-- Opening Marker --

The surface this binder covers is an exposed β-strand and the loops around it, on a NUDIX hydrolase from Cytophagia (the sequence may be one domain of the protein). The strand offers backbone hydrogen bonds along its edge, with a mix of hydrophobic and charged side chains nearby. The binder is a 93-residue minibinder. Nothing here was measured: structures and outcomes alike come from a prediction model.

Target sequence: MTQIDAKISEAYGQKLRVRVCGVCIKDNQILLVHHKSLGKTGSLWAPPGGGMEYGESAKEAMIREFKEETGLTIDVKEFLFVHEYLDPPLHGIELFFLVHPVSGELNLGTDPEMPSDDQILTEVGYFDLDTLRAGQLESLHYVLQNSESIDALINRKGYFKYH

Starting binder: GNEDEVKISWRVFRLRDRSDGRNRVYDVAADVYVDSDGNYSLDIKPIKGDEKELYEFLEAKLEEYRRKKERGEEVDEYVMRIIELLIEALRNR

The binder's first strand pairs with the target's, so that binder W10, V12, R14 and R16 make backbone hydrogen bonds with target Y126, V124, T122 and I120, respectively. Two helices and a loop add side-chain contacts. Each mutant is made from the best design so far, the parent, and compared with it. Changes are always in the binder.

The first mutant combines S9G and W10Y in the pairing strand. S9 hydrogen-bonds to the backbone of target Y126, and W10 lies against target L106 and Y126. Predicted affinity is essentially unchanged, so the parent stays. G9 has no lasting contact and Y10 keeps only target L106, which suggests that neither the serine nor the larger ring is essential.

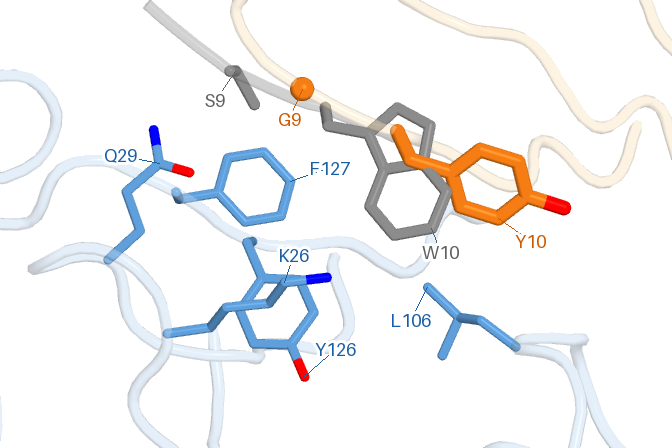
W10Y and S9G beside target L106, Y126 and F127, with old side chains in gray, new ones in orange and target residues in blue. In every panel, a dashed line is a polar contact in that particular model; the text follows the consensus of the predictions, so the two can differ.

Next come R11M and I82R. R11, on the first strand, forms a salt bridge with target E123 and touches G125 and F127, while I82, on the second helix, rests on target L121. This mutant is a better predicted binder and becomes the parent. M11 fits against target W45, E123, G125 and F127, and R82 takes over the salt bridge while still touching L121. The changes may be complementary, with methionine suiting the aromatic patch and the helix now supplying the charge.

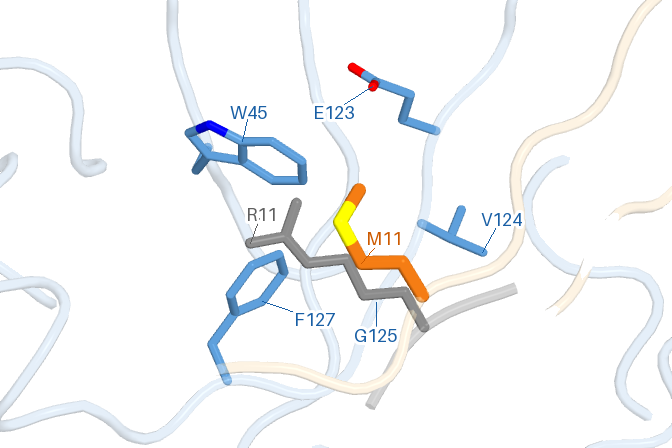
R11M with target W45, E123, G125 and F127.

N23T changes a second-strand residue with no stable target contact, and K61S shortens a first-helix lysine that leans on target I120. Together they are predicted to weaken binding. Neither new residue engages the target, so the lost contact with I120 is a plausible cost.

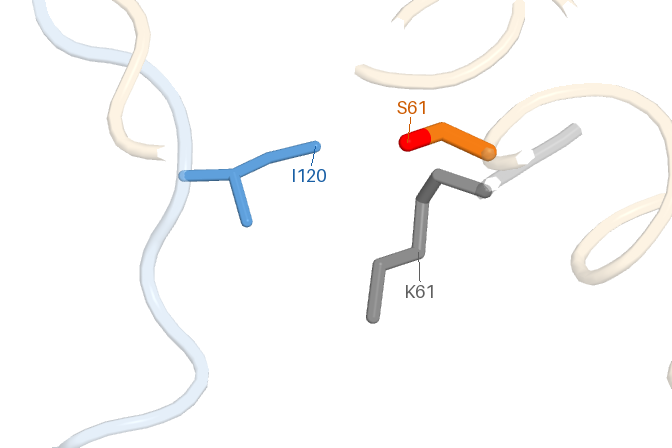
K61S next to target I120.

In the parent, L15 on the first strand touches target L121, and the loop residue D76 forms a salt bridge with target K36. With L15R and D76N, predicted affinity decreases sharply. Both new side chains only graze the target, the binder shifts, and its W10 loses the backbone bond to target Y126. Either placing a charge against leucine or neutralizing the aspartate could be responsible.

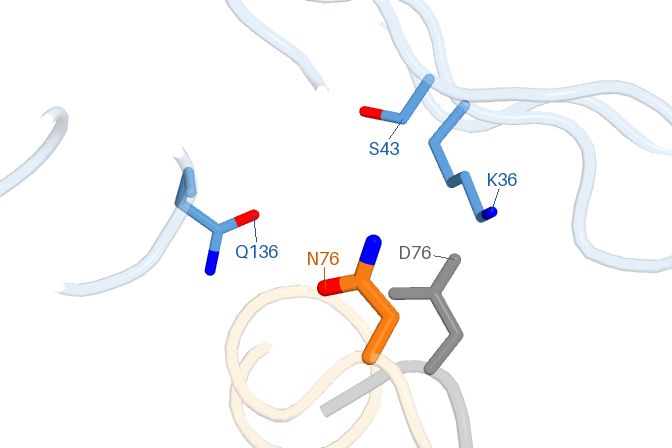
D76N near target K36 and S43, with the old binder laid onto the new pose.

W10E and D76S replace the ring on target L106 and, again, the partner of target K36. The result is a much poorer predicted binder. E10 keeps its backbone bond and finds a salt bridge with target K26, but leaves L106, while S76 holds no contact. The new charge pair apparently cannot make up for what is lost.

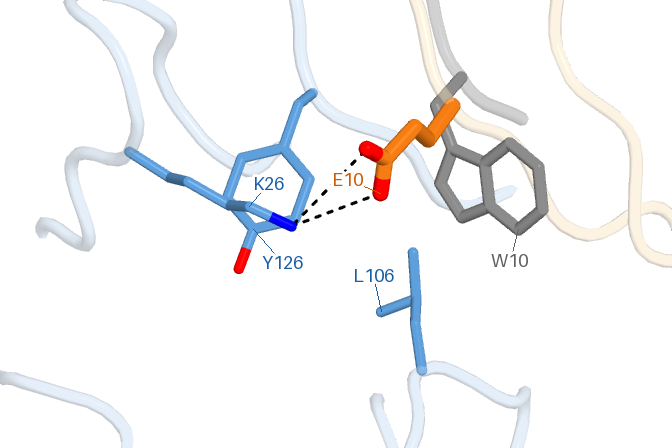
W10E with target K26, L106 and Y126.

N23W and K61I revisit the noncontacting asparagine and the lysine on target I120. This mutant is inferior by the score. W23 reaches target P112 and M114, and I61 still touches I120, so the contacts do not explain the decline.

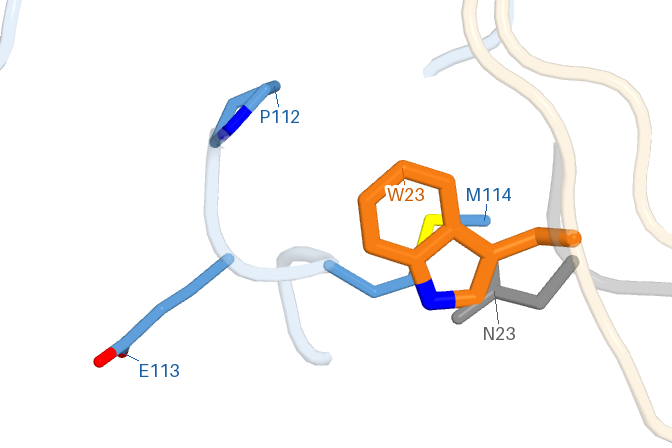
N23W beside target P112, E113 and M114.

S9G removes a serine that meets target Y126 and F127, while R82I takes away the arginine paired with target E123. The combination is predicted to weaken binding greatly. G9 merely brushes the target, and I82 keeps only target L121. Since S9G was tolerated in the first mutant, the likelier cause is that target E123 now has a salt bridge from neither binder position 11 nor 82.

-- Closing Marker --

◆ **Exercise**:
Pictures excluded, output exactly the line that contains "N23W and K61I" and every line after it to the end of the data above.

◆ **Response**:
N23W and K61I revisit the noncontacting asparagine and the lysine on target I120. This mutant is inferior by the score. W23 reaches target P112 and M114, and I61 still touches I120, so the contacts do not explain the decline.

N23W beside target P112, E113 and M114.

S9G removes a serine that meets target Y126 and F127, while R82I takes away the arginine paired with target E123. The combination is predicted to weaken binding greatly. G9 merely brushes the target, and I82 keeps only target L121. Since S9G was tolerated in the first mutant, the likelier cause is that target E123 now has a salt bridge from neither binder position 11 nor 82.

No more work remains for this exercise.